Friendship Under Pressure
If season three interrogates the nature of truth, it also tests the strength of friendship. In conversations with Spencer MacPherson (Xavier), Kiara Pichardo (Nicole), and Rainbow Wedell (Claire), one theme emerged again and again. Pressure does not weaken these bonds. It reveals them.
MacPherson noted that the friendships at the center of the show are stronger than ever because they have to be. Wedell described the group as trauma-bonded, united by secrets they cannot share with anyone else. And for Pichardo, Nicole’s journey this season is about learning confidence under fire, guided by relationships that challenge her comfort zone.
Together, the trio painted a picture of an ensemble that thrives on trust, both on screen and off. That sense of safety, they agreed, is what allows the show to go to darker places without losing its heart.
Expanding the Afterlife
As the world of School Spirits widens, so too does its emotional and thematic reach. Miles Elliot and Ci Hang Ma, whose characters further expand the mythology of the afterlife, spoke about discovering new layers of meaning as season three reveals long-buried truths about Split River High.
For Ma’s Quinn, waking up in death paradoxically offers freedom, a second chance at belonging that life never quite provided. But that freedom comes with consequences, as the warnings left behind in season two begin to materialize. Elliot emphasized that this season does not just answer questions. It forces every character to rethink their place in a world that may be far more dangerous than they realized.
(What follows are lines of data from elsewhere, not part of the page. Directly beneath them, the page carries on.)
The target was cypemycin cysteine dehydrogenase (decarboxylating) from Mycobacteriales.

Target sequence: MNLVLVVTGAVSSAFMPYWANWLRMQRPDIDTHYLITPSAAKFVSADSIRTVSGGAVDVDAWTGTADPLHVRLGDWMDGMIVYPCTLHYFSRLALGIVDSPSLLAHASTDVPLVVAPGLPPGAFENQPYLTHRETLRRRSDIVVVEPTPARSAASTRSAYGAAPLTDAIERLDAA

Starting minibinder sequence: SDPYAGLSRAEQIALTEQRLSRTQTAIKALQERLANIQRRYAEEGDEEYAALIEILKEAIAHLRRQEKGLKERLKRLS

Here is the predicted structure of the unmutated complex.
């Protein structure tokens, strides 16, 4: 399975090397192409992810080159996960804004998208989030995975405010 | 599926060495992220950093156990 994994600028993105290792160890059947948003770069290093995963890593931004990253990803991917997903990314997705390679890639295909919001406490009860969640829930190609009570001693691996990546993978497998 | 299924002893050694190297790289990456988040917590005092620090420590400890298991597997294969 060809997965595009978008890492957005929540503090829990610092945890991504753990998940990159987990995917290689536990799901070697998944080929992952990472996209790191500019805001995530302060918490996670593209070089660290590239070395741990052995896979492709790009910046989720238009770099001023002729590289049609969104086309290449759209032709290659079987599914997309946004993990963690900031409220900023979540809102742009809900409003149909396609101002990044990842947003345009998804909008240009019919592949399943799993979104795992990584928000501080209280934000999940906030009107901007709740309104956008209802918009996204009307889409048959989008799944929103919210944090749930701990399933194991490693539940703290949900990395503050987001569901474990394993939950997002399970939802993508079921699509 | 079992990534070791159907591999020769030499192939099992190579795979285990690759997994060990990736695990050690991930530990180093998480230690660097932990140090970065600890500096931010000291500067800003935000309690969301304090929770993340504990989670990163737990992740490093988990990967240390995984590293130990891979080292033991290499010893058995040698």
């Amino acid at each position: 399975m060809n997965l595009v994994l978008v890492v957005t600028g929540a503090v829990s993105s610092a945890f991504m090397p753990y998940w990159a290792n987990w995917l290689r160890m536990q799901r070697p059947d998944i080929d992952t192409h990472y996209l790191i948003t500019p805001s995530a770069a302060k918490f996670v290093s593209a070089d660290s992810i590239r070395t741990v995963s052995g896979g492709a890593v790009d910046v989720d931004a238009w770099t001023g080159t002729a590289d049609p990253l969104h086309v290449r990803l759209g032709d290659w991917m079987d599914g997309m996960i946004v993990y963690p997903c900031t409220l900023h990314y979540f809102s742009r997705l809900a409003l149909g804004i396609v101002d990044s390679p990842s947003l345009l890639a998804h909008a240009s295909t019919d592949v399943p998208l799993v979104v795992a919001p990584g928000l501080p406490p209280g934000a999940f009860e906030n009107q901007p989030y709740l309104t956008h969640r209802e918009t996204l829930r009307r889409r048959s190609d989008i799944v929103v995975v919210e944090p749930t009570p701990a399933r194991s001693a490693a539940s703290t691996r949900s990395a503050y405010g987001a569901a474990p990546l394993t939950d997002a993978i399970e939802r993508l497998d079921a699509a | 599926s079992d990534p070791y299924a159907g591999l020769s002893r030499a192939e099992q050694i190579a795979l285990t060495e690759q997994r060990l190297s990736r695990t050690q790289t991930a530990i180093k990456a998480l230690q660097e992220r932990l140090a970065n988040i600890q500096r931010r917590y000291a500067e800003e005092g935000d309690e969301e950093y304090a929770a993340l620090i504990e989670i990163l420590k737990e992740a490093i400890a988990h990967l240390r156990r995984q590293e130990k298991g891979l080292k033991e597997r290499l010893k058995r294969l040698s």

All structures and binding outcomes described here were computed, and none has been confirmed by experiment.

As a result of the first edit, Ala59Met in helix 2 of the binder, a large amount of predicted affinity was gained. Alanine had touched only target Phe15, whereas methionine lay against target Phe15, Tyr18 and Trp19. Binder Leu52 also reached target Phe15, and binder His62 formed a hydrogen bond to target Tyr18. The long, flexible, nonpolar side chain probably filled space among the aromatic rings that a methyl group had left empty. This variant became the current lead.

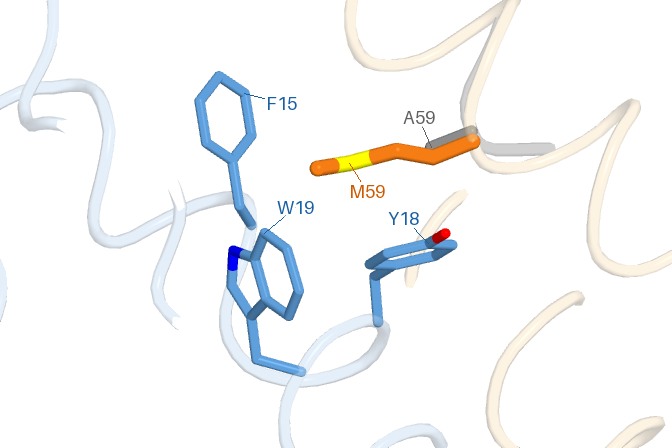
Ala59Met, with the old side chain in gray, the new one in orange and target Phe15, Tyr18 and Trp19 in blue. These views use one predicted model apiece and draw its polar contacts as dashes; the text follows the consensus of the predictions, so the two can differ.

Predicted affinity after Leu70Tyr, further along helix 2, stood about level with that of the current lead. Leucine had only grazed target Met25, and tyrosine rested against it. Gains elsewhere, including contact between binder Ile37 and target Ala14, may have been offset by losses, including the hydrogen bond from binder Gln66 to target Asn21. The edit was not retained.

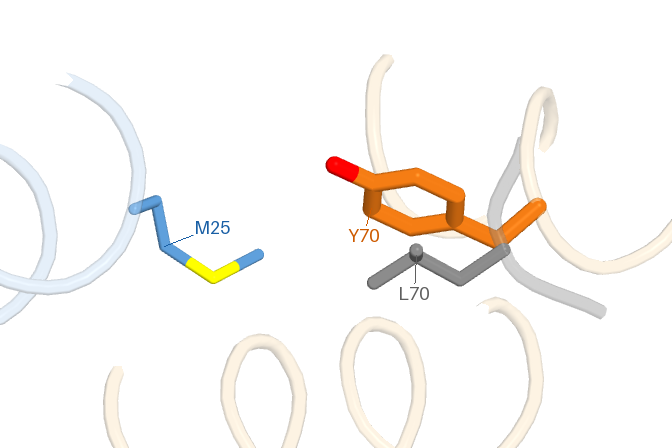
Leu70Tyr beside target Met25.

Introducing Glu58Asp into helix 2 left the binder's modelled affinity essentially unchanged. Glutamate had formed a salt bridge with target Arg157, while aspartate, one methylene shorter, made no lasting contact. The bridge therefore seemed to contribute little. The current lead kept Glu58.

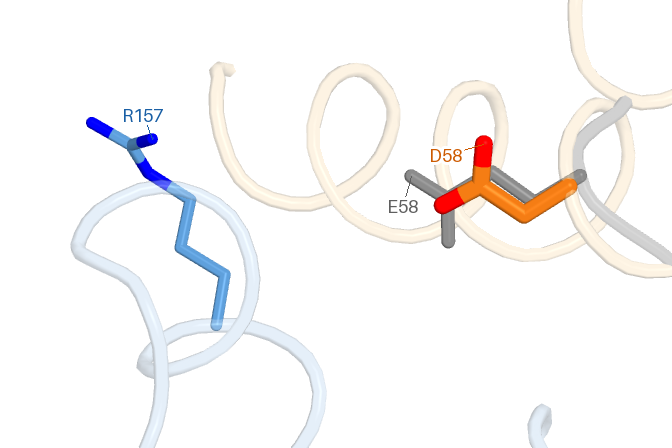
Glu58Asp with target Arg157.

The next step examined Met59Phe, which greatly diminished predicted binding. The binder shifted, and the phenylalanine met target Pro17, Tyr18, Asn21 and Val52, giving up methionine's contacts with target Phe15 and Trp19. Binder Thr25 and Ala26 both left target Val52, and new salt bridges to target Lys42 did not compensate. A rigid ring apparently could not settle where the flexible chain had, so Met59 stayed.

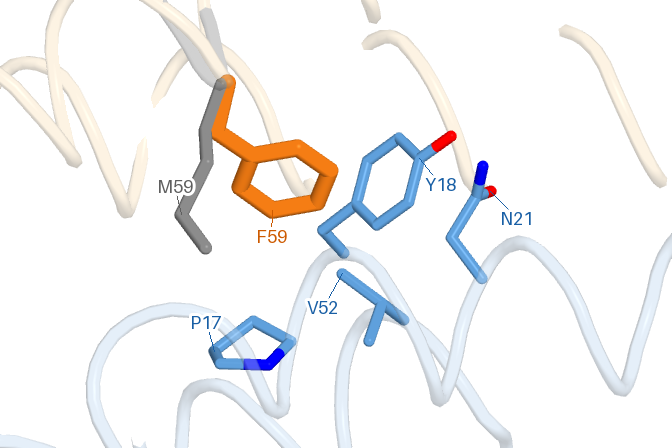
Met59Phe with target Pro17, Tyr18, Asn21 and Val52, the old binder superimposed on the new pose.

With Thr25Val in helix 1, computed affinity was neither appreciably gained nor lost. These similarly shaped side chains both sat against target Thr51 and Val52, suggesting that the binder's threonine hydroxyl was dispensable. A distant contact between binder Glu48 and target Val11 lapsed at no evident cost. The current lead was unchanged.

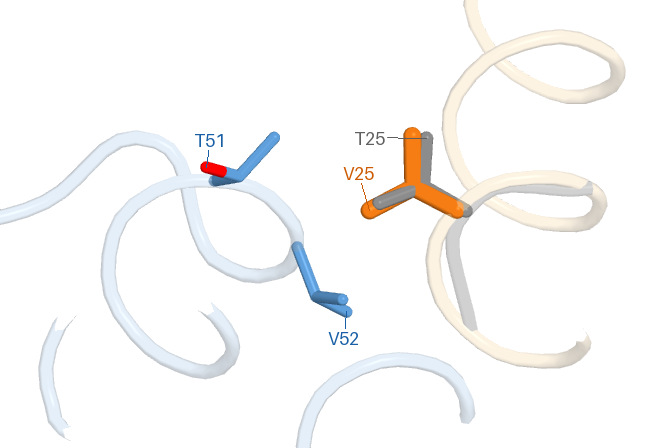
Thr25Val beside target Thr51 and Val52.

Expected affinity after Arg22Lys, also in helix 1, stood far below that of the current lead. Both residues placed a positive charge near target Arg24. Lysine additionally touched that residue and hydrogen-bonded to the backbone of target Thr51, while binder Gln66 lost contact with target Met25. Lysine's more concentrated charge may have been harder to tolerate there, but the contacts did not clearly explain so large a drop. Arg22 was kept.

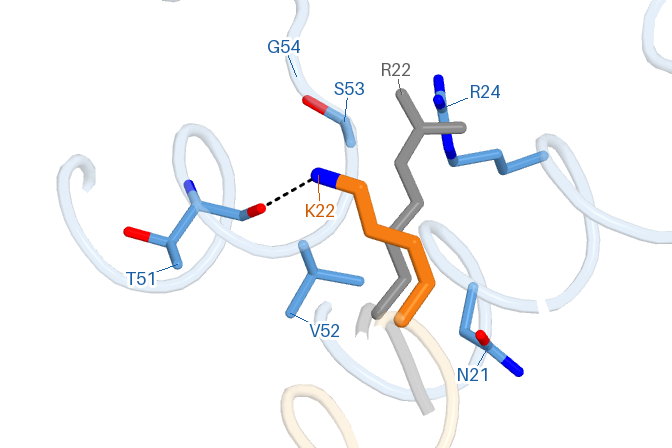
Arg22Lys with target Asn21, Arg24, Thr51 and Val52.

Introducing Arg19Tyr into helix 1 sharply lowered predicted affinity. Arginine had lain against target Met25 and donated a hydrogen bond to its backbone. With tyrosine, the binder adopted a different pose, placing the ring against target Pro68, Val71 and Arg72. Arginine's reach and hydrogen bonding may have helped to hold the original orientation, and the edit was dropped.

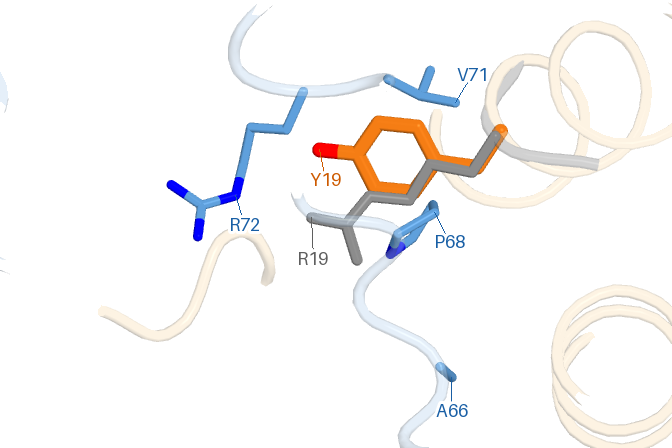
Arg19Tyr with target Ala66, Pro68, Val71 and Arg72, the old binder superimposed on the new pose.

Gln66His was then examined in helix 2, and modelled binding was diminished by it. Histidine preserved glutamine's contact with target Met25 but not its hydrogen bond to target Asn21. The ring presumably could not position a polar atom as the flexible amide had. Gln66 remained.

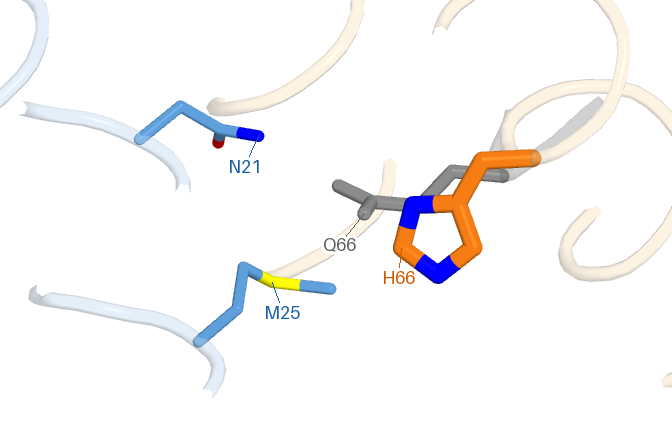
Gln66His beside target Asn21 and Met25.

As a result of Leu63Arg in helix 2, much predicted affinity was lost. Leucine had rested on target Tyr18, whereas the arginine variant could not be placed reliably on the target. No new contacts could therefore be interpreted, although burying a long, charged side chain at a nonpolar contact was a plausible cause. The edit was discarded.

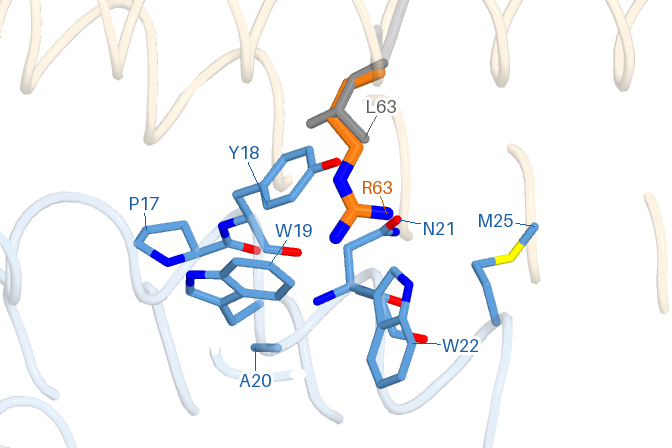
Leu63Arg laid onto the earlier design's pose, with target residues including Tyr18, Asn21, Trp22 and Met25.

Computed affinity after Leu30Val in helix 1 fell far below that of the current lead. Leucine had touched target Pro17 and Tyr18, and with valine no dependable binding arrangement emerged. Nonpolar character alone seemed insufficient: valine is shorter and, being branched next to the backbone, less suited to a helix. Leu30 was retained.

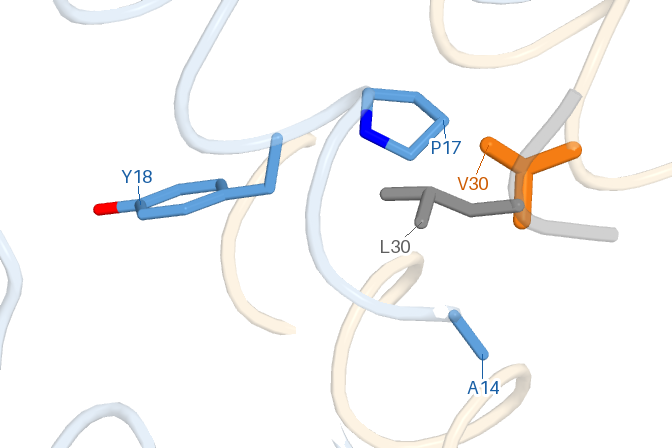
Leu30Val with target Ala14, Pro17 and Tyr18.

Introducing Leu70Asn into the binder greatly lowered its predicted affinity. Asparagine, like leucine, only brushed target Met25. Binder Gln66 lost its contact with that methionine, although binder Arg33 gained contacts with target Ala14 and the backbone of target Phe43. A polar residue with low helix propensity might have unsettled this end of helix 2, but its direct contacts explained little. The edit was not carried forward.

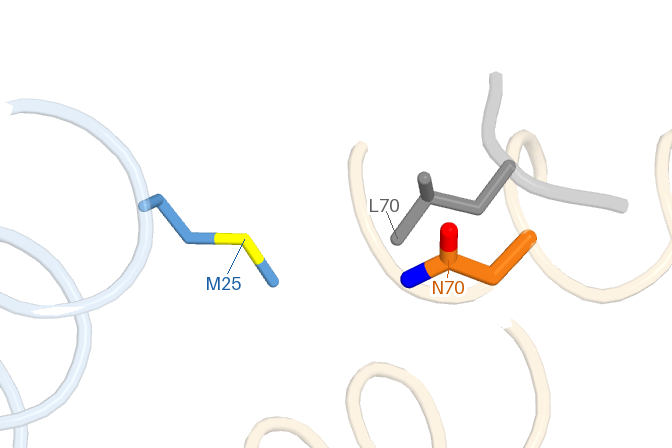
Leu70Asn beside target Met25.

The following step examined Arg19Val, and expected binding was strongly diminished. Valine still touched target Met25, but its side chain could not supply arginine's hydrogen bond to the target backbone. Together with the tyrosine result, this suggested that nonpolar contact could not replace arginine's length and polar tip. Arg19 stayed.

Grounding those revelations, both actors stressed, required constant communication with directors, writers, and each other to ensure the supernatural never eclipsed the emotional reality. Ghosts may haunt the halls, but it is the characters’ fear, hope, and longing that keep the story anchored.
A Haunting Evolution
By the end of these conversations, one thing became clear. School Spirits season three is not interested in easy answers. It is a season about consequences, of curiosity, of silence, of love stretched beyond its limits.
As the mystery deepens and the boundaries between worlds continue to blur, the series doubles down on what has always set it apart: an ensemble willing to go emotionally all in, even when the ground beneath them is not solid.
And if season three proves anything, it is that in School Spirits, the most frightening thing is not death. It is what happens when the truth refuses to stay buried.
Spending time with this cast, that passion extends far beyond the screen. There is a genuine sense that these are actors who not only care deeply about the work, but about the audience experiencing it. In a story built on connection between worlds, it feels fitting that the people behind it are just as invested in the connection with the fans watching along.